Die Beschränkung auf 128 MB Hauptspeicher und zwei Prozessoren werde momentan noch von den 64-Bit-Chips vorgegeben. Chip-Design, Entwicklung, -Fertigung und -Produktionsverfahren stammten ausschließlich aus Honeywell- und Honeywell-Bull-Laboratorien, erläutert Hast.

Beide DPS 88er-Versionen sind nach dem "Micropack"-Verfahren gefertigt. Hierbei lassen sich nach Aussage des Produktmanagers zwischen 60 und 110 Chips auf ein mehrschichtiges Substrat packen.

Gekühlt werde der Prozessor mit destilliertem Wasser.
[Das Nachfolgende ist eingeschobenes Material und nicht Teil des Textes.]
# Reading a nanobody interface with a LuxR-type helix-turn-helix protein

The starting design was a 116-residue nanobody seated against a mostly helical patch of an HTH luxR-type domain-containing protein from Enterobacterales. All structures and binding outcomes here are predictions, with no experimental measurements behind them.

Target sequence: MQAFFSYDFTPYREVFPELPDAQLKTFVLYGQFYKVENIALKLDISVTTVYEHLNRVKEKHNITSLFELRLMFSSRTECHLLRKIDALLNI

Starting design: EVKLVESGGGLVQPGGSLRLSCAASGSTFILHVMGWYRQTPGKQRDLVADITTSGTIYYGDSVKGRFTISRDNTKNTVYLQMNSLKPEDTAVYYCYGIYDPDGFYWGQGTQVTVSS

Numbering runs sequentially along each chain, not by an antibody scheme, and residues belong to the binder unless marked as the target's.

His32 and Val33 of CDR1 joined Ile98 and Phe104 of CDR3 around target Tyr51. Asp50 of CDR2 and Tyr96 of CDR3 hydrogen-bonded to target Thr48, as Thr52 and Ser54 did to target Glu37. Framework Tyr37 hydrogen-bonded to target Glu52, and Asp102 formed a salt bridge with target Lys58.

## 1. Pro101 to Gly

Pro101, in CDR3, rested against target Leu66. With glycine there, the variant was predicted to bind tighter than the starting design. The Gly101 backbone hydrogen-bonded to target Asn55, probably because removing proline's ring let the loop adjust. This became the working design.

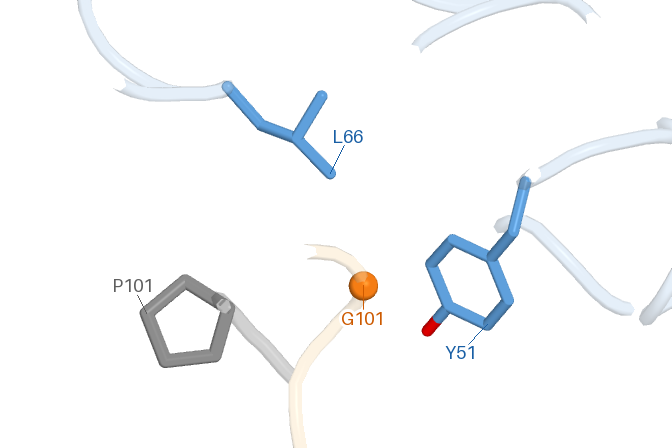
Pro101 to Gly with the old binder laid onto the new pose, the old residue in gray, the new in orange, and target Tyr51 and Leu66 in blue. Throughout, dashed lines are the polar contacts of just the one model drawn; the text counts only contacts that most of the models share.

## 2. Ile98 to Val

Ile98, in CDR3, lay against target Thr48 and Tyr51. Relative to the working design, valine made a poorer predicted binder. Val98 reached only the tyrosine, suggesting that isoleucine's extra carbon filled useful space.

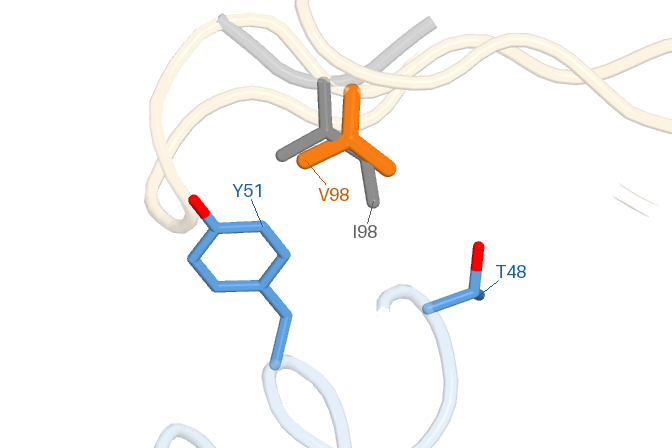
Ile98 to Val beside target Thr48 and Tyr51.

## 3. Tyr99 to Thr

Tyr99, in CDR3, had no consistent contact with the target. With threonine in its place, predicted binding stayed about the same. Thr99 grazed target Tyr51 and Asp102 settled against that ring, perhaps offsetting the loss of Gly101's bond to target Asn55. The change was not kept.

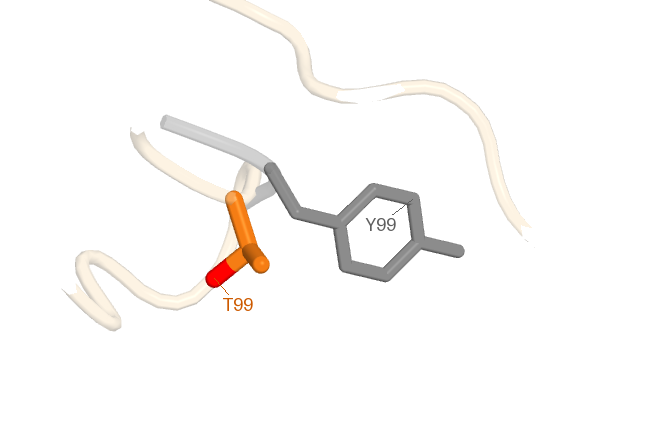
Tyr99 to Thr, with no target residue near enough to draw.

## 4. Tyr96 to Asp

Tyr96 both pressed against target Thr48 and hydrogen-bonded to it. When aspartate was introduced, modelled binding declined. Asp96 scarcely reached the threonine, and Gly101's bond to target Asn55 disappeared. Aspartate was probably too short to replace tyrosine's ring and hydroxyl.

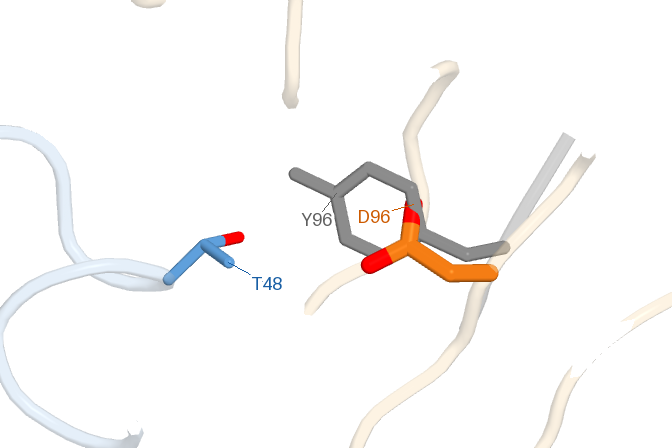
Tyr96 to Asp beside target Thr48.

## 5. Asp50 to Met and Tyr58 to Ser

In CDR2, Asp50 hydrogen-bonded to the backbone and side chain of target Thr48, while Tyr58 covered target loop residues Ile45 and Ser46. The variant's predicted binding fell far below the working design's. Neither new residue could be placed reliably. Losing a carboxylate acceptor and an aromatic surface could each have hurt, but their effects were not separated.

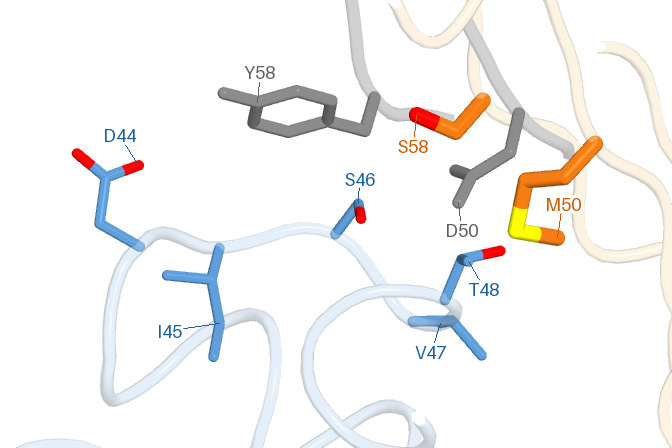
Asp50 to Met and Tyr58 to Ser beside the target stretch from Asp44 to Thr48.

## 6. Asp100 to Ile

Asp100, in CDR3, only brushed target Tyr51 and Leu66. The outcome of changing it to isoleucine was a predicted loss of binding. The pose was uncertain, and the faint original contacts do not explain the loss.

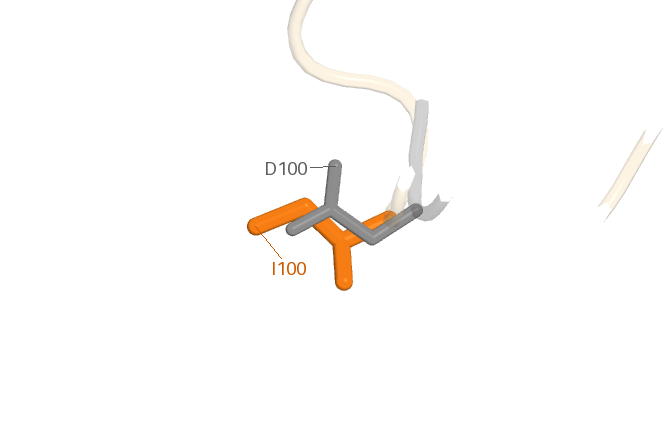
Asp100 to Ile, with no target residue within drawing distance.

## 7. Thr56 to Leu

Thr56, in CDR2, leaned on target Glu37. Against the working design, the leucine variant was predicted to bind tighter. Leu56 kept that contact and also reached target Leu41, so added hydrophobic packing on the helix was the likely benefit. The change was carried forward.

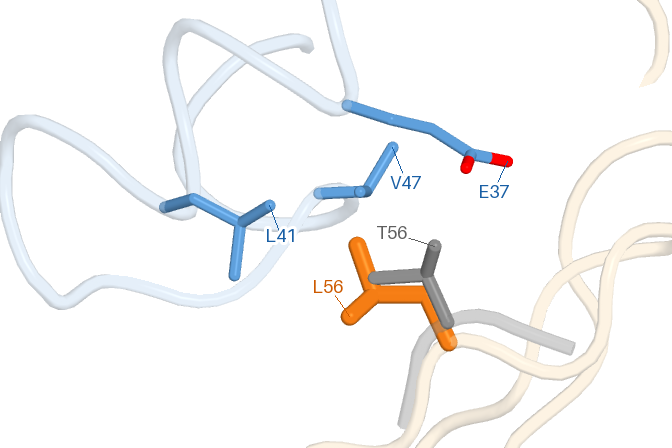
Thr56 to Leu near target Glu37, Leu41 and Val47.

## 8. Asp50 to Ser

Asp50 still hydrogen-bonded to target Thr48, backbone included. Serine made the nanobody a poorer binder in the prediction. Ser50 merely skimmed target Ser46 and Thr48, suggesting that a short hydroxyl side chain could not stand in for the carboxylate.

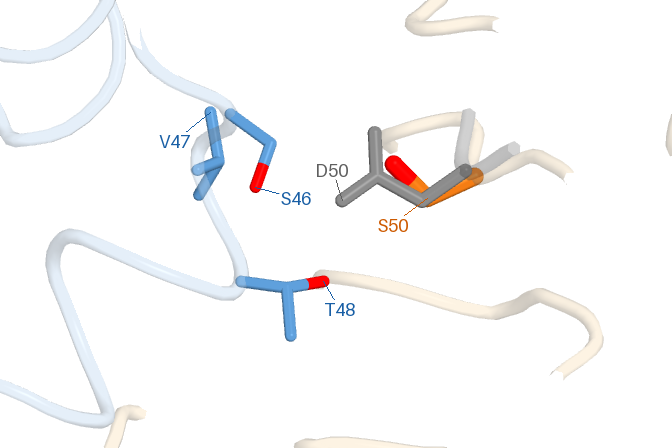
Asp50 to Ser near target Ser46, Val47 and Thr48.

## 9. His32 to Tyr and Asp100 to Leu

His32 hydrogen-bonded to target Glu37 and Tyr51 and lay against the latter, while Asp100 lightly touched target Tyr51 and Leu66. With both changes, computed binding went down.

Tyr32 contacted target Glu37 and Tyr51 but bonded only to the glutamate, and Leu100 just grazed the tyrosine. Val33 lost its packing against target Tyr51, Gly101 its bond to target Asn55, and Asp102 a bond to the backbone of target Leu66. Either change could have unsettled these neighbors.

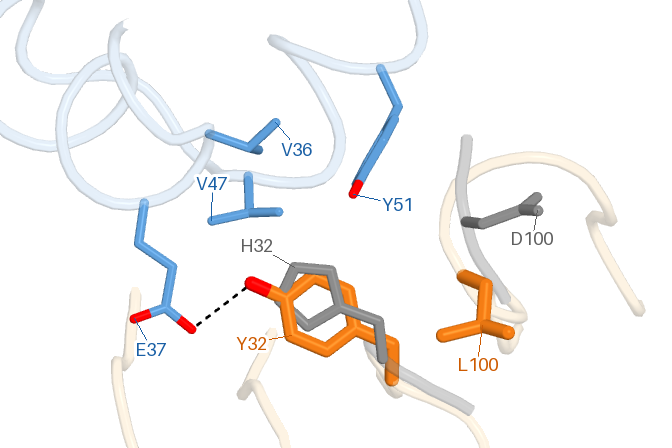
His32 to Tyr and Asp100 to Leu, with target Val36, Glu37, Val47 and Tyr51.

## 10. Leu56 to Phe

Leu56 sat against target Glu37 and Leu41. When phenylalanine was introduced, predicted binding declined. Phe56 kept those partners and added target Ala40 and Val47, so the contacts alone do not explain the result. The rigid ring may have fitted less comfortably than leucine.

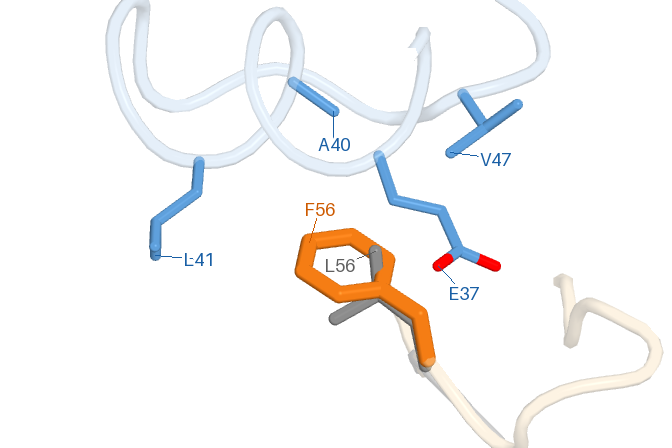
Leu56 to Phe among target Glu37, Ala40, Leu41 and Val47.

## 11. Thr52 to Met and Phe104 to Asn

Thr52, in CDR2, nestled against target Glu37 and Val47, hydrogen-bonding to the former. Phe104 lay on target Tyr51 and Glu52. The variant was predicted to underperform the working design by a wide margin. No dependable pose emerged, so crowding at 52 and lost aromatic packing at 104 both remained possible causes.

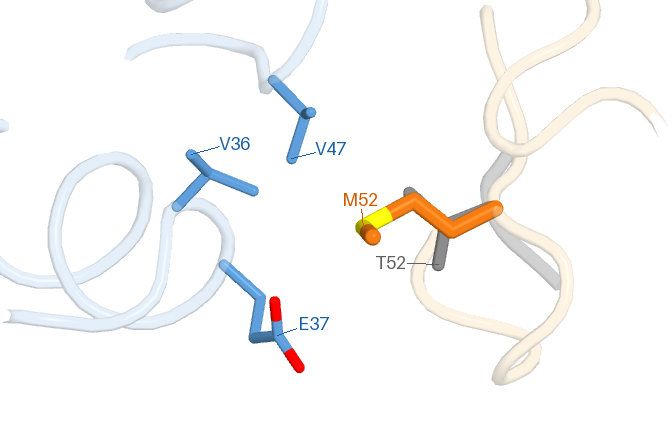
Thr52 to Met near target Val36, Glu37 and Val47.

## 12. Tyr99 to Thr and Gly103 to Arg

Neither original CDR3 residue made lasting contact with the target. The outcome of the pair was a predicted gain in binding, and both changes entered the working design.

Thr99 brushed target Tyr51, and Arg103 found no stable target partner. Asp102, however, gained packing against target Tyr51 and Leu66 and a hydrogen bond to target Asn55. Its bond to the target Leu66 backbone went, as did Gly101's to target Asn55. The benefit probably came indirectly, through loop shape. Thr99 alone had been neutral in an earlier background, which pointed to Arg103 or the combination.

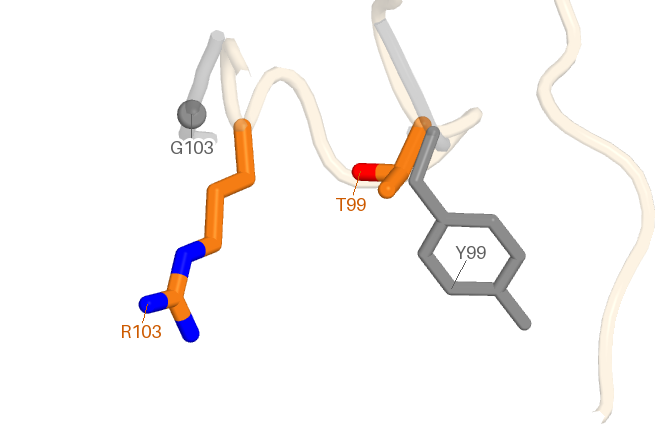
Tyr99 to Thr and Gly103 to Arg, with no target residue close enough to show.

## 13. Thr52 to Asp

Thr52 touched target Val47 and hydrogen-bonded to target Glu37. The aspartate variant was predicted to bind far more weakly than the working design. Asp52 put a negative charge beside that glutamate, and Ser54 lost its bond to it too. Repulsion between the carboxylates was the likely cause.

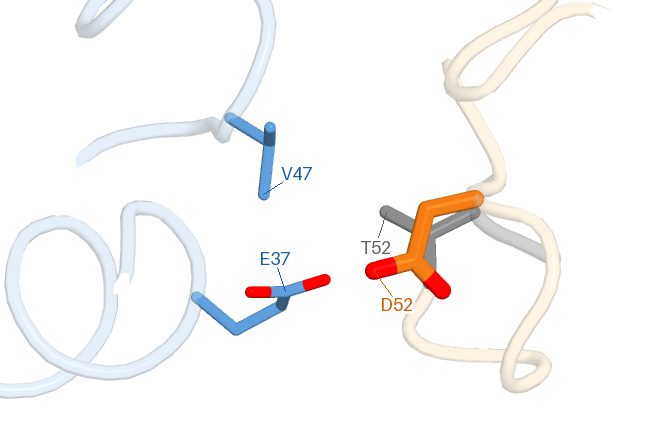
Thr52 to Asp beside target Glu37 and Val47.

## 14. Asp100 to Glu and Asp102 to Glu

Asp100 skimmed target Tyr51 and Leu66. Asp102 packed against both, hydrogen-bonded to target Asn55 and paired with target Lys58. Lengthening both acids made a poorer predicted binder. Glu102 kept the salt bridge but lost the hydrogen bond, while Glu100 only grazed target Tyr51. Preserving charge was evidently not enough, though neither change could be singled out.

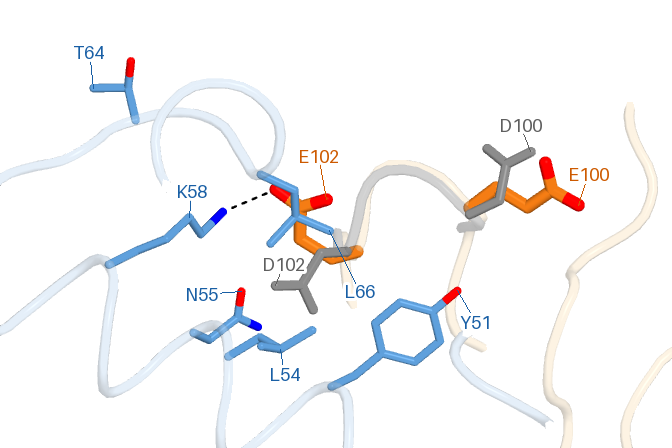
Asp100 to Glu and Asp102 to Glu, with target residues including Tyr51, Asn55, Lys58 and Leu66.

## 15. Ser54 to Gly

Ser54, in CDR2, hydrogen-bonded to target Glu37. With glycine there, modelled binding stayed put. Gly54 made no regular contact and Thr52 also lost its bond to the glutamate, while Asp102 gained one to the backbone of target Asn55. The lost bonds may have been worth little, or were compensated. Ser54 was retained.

Die aufgenommene Wärme kann an den RZ-Wasserkreislauf oder mit entsprechenden Zusatzgeräten über Wärmetauscher an die Luft abgegeben werden.

Zur Frage der Kompatibilität erklärt Hast, daß der Rechner eine "Multidecor-Maschine" sei, die es durch einen sogenannten "Hyperswitch" erlaube, auf verschiedene Betriebssysteme umzuschalten. Angekündigt sei derzeit das Betriebssystem GCOS 8 für den Jumbo - das gesamte Online-Test- und Diagnostiksystem funktioniere aber wie ein eigenständiges Betriebssystem. Daß das "Über"-Betriebssystem Multics, eine Art Honeywell-VM, später auf das neue Flaggschiff übernommen werde, mochte Hast weder bestätigen noch dementieren.

Eine Übernahme fremder Betriebssysteme sei zwar grundsätzlich möglich, räumt der Kölner ein, aber in absehbarer Zeit nicht geplant.

Über den Kaufpreis der DPS 88 konnten bis Redaktionsschluß noch keine definitiven Angaben gemacht werden, was Hast bedauert. Er gehe jedoch davon aus, daß man mit Größenordnungen zwischen fünf Millionen Mark für eine Grundkonfiguration der DPS 88/81 und 15 Millionen Mark für die DPS 88/82 in einer hohen Ausbaustufe rechnen müsse.